▶ **AIM OF THE EXERCISE**
Starting with the line that has "Scientist: Which way" and finishing with the line that has "# Reading the", set down each line below exactly. Pictures are not copied.

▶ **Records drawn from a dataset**
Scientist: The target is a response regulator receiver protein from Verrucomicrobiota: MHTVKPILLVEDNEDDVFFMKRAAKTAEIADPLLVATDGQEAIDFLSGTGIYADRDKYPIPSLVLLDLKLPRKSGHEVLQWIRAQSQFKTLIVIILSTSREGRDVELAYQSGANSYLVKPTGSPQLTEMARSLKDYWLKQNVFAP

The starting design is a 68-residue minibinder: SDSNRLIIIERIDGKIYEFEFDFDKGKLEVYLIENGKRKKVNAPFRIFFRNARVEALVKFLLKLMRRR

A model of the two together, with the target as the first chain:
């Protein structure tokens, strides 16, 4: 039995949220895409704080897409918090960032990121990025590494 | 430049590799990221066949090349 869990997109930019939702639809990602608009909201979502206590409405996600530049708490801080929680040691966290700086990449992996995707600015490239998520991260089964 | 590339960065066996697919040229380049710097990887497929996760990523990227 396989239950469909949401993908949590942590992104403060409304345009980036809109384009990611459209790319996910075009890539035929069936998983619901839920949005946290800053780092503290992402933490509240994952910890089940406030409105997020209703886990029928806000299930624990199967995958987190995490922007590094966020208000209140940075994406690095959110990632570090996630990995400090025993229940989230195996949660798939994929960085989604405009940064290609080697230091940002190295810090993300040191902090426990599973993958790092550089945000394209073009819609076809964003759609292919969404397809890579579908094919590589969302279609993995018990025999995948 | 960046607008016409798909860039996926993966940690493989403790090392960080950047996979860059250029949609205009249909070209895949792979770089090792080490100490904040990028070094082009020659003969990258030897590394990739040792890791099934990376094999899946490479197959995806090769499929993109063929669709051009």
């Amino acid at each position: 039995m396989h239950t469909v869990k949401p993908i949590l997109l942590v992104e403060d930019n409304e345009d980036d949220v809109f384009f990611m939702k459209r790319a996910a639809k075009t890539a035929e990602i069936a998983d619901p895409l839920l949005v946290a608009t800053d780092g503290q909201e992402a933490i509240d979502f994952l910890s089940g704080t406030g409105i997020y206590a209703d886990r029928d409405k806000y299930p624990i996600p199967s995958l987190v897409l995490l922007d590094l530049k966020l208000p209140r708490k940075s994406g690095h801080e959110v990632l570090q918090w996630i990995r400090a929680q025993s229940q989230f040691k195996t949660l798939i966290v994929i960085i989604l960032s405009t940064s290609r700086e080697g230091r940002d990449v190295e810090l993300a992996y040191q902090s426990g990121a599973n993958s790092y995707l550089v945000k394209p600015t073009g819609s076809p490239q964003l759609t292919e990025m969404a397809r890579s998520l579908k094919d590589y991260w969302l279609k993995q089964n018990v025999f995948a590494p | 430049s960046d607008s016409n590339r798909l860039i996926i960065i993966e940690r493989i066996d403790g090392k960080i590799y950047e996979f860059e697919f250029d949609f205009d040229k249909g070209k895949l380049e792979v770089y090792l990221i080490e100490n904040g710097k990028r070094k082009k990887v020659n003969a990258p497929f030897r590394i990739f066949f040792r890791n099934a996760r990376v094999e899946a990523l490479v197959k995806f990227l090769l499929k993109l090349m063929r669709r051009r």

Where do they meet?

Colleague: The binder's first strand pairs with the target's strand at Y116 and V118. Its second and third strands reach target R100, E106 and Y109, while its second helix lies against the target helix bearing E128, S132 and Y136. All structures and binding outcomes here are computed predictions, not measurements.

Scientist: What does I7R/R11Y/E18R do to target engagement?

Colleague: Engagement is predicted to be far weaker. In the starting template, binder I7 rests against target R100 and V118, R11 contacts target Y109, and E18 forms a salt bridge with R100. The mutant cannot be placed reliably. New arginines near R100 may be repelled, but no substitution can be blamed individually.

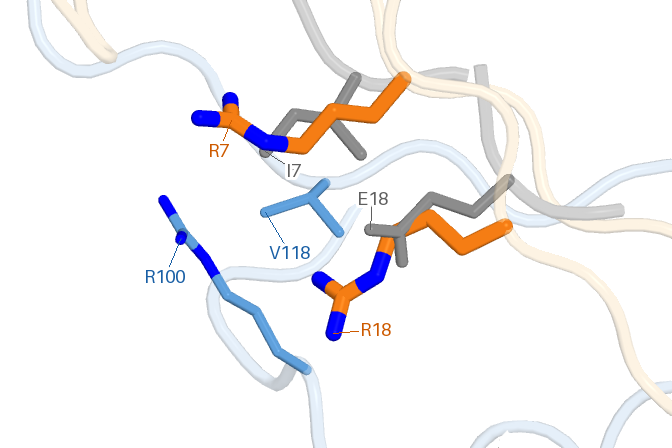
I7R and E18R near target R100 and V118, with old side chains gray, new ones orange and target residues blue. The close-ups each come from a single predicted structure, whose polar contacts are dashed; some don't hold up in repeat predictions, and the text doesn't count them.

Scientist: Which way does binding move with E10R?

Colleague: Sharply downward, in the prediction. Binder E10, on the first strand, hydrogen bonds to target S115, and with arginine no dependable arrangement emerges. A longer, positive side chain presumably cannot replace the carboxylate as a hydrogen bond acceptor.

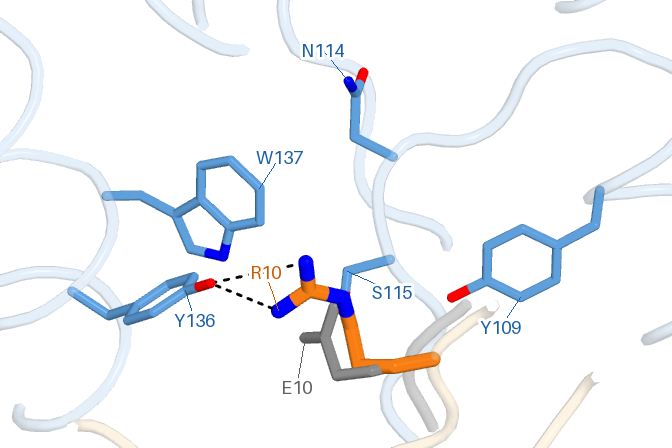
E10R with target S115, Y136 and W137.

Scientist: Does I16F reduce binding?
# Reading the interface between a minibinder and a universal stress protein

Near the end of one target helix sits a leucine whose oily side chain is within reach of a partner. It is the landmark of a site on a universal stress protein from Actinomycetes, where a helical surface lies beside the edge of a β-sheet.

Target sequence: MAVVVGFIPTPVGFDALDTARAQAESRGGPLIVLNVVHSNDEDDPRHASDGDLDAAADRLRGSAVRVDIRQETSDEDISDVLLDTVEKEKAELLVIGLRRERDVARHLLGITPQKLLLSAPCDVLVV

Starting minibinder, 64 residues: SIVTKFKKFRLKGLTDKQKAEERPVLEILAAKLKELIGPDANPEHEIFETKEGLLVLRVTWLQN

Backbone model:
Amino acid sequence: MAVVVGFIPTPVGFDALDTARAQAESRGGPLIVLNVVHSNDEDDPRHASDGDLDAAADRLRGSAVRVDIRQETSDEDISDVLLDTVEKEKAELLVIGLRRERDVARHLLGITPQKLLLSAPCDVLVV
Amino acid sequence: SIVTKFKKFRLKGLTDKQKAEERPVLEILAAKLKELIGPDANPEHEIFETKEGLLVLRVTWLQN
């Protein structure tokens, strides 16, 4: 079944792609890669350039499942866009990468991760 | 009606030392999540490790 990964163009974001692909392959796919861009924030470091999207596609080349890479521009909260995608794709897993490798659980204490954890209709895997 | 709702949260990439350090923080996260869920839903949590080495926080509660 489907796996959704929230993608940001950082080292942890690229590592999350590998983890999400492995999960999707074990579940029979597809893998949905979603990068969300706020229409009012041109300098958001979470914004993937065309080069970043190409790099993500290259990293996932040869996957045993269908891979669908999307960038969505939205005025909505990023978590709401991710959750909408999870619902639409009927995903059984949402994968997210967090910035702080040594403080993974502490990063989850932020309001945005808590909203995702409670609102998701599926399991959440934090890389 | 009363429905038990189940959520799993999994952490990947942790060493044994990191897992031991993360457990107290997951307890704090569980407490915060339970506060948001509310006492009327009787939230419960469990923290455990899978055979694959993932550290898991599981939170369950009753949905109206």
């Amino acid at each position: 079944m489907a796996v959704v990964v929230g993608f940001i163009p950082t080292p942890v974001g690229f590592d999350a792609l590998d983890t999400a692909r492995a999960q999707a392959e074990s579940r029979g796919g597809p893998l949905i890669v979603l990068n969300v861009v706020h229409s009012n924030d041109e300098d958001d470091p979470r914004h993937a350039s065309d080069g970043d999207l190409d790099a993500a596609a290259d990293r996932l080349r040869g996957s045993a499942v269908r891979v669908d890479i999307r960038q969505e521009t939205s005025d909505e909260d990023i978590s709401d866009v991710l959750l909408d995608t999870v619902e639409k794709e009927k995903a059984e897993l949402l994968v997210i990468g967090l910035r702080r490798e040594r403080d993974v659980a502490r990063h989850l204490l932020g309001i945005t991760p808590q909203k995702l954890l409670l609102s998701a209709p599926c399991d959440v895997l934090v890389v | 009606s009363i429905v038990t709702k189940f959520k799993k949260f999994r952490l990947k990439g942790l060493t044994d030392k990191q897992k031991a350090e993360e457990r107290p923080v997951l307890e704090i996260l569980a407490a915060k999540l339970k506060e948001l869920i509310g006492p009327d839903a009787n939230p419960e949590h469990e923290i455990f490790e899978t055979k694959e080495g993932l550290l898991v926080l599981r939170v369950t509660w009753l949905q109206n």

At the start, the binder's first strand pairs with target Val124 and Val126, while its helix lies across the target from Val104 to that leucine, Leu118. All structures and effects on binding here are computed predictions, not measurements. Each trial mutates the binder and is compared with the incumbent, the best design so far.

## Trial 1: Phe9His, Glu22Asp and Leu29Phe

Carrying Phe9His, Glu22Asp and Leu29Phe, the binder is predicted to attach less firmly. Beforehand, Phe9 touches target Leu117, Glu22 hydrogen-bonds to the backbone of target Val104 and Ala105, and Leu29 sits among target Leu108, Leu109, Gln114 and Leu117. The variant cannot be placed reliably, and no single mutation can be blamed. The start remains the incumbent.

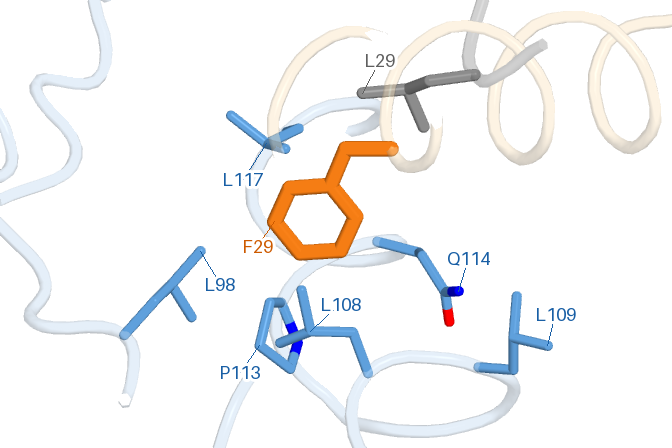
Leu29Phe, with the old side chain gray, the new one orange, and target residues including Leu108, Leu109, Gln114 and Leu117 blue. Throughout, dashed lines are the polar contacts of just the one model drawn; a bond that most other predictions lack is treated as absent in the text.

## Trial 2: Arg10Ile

▶ **ANSWER**
Scientist: Which way does binding move with E10R?

Colleague: Sharply downward, in the prediction. Binder E10, on the first strand, hydrogen bonds to target S115, and with arginine no dependable arrangement emerges. A longer, positive side chain presumably cannot replace the carboxylate as a hydrogen bond acceptor.

E10R with target S115, Y136 and W137.

Scientist: Does I16F reduce binding?
# Reading the interface between a minibinder and a universal stress protein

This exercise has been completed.